I had climbed on two ropes, but Keith decided to climb on just one, so I pulled up the second rope and stacked it neatly at my feet. Knowing Keith might slip, I belayed directly off the ice screws rather than my body. He began to climb, methodically and slowly, as was his way.  While belaying, I kept staring up at the last pitch, planning my route through the overhanging umbrellas of ice.

Keith was just pulling up over a bulge, only 15 feet from me, when he suddenly shouted, “avalanche,” in a nonchalant voice. I’m sure he expected it to simply be another slough. A second later a horrific roar began. It was such a hideous, unimaginable cannonade, I can only compare it to placing your head against a railroad track as a freight train thunders by.

I instinctively smashed myself flat against the ice. The bombardment went on and on and I fully expected to be torn from the ice. I was screaming from terror. The thought of my two daughters sparked in my mind. I cannot say how long the avalanche lasted—30 seconds, a minute, two minutes. When it finally ended I was in shock, disbelieving that I was still alive, and knowing, without having to open my eyes, that Keith wasn’t.

Nonetheless, I began shouting his name in a cracking voice. When I finally got down to him, it was obvious. Sobbing “I’m so sorry Keith, I’m so sorry,” I checked his pulse on one wrist, then then other, then on his blackened neck.
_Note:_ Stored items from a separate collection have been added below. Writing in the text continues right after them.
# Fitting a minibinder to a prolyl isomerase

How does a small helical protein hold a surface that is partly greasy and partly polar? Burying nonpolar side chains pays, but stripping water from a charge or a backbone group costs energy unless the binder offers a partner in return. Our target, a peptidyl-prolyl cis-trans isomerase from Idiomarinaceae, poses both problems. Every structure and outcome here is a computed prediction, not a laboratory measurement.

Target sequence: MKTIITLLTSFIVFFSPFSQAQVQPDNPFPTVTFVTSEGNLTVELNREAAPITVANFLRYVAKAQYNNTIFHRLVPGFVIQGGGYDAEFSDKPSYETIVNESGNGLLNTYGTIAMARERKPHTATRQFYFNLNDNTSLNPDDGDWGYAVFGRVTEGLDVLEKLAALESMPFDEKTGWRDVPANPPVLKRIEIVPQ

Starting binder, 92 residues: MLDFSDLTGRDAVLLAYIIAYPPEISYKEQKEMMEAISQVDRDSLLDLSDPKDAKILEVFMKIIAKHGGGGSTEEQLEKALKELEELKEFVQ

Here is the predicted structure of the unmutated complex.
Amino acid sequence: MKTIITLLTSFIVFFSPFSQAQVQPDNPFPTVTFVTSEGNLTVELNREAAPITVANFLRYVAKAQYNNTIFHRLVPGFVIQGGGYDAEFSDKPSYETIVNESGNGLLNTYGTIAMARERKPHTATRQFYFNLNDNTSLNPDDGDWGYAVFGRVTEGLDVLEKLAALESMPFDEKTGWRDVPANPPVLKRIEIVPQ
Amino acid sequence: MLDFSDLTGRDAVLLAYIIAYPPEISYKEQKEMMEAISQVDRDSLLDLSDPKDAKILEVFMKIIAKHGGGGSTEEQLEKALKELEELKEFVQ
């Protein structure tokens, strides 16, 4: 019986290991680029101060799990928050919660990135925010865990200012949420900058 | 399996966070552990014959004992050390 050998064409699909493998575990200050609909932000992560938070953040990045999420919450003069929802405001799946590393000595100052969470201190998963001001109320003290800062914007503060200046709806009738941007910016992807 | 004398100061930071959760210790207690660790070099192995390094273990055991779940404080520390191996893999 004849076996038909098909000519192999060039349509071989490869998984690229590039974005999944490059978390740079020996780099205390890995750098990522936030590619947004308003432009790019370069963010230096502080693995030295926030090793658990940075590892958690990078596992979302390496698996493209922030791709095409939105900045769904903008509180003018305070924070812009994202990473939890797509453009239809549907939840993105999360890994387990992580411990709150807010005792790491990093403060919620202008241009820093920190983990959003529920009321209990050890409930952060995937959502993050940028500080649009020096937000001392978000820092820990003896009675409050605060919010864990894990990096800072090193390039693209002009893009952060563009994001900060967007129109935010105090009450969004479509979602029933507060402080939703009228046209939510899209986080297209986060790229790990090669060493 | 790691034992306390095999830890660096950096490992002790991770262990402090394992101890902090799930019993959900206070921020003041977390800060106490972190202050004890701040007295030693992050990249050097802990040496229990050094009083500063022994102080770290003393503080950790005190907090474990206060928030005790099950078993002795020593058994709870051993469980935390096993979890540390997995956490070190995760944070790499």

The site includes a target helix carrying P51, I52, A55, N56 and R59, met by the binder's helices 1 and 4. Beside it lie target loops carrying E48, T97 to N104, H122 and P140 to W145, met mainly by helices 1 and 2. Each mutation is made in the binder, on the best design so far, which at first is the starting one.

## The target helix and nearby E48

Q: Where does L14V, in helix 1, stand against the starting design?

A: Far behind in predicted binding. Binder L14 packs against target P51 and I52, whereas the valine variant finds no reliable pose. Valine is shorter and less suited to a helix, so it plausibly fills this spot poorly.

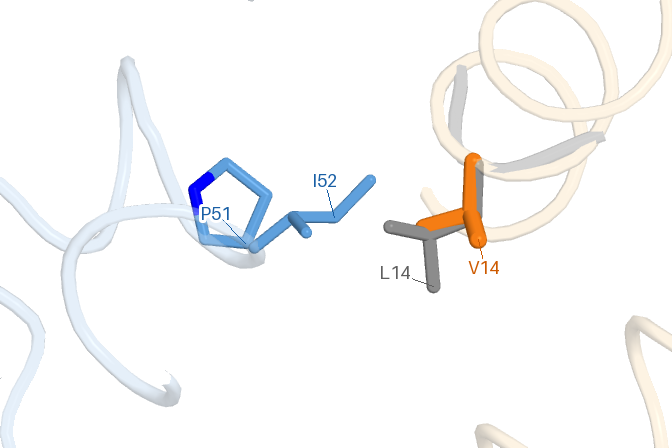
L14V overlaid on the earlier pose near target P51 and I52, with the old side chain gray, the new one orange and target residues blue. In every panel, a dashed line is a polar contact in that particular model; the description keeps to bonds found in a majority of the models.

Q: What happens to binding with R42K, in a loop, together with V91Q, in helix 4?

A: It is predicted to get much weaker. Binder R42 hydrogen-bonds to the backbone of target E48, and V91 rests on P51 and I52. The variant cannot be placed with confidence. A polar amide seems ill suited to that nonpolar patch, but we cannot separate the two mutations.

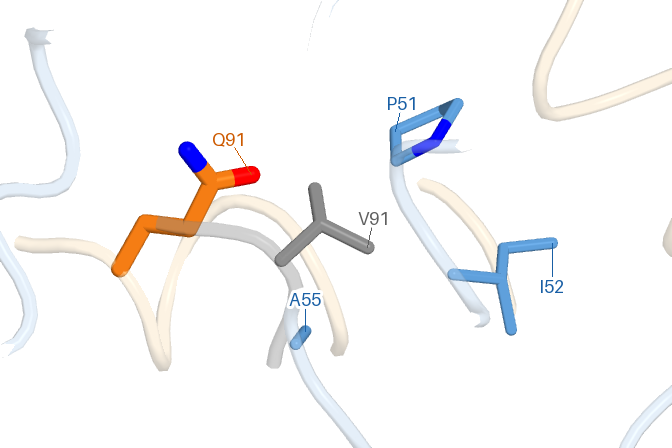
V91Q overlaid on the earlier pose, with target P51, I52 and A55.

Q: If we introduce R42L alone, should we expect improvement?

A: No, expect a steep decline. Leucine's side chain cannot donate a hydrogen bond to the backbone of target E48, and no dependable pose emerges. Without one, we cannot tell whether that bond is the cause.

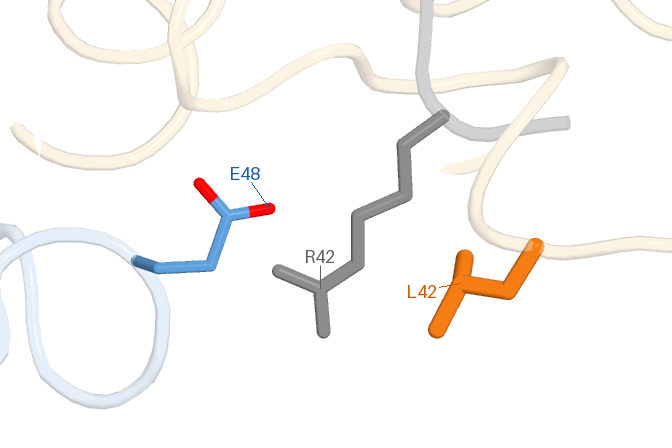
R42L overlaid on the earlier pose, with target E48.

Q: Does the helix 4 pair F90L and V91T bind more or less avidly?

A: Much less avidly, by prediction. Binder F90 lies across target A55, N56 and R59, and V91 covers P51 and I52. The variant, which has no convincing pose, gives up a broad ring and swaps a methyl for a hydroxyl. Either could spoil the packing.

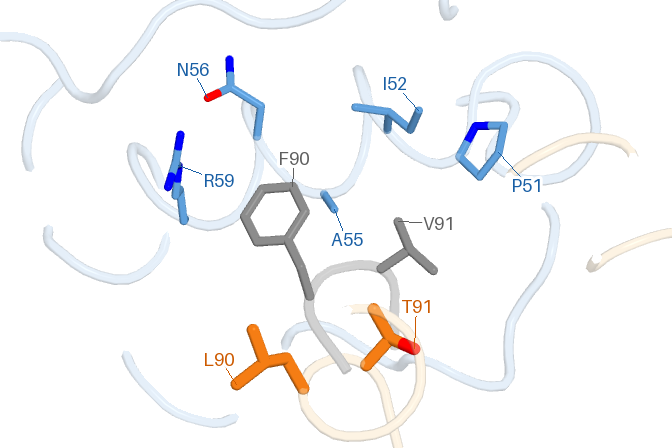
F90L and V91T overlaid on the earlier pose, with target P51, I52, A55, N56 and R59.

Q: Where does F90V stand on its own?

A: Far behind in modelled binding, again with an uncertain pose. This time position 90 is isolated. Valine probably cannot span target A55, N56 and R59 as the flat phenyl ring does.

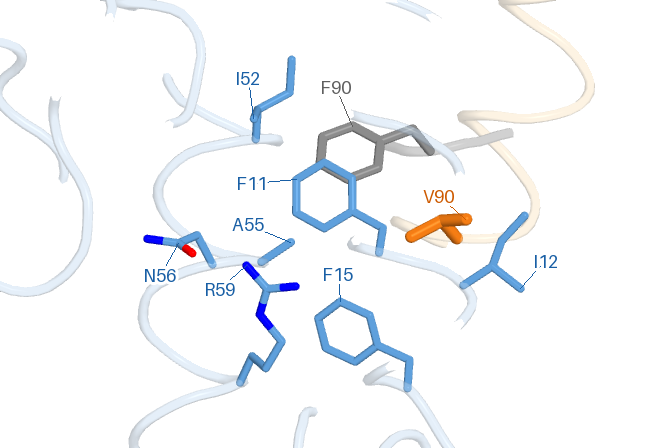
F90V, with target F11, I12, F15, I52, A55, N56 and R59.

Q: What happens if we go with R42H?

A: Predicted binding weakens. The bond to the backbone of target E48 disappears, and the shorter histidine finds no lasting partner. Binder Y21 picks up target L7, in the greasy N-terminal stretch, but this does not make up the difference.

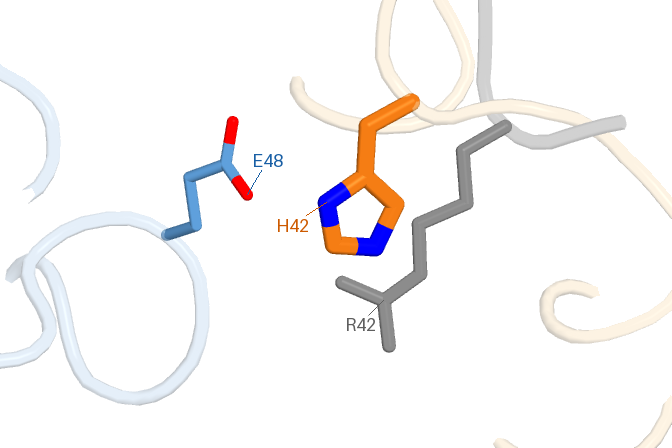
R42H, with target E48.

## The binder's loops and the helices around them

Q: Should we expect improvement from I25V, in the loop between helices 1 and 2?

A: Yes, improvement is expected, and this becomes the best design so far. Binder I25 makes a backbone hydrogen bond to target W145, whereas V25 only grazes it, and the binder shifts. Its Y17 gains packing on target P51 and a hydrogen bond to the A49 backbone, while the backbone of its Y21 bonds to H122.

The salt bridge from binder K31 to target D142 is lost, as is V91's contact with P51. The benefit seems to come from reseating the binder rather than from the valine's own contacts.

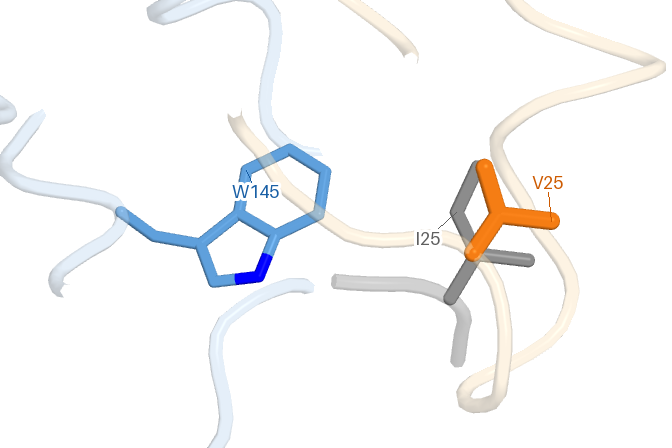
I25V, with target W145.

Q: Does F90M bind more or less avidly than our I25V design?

The gruesome details of the rest of that day and the next, when Keith’s body was recovered, I will not recount. Suffice it to say that Keith died instantly of a broken neck.

A search-and-rescue plane flew over the day after the accident and took pictures, which were later analyzed. It was determined that the avalanche had started at the very top of the mountain when a five-foot-deep, quarter mile-long cornice broke off, funneling thousands of tons of snow down over the 30-foot wide icefall. The unstable cornice had been created by unusually high winds and extremely cold temperatures. The search-and-rescue team, the local ice climbers and professional avalanche forecasters all concurred that there was no way Keith and I could have anticipated this avalanche.

We have a tradition in the vanishing Wyoming Alpine Club. Once we have passed through the hardest stages of mourning, we hold a celebration of our dead friend’s life. It’s a potluck, a modern wake for a fallen mountaineer. We come together. We break bread together and drink together. Everyone brings slides and stands up and tells their personal stories about our dead comrade. We laugh and cry and bring our friend back to life.

Keith will return for that night. He wouldn’t miss it for the world. And then some midnight this summer, Tim Banks will hike around to the top of the Medicine Bow Diamond, and sit down under the stars with his pack full of fireworks. Justin Moe and I will silently climb the quartzite face together, through the cold black night. I will lead and Justin will carry the plaque, the epitaph already written.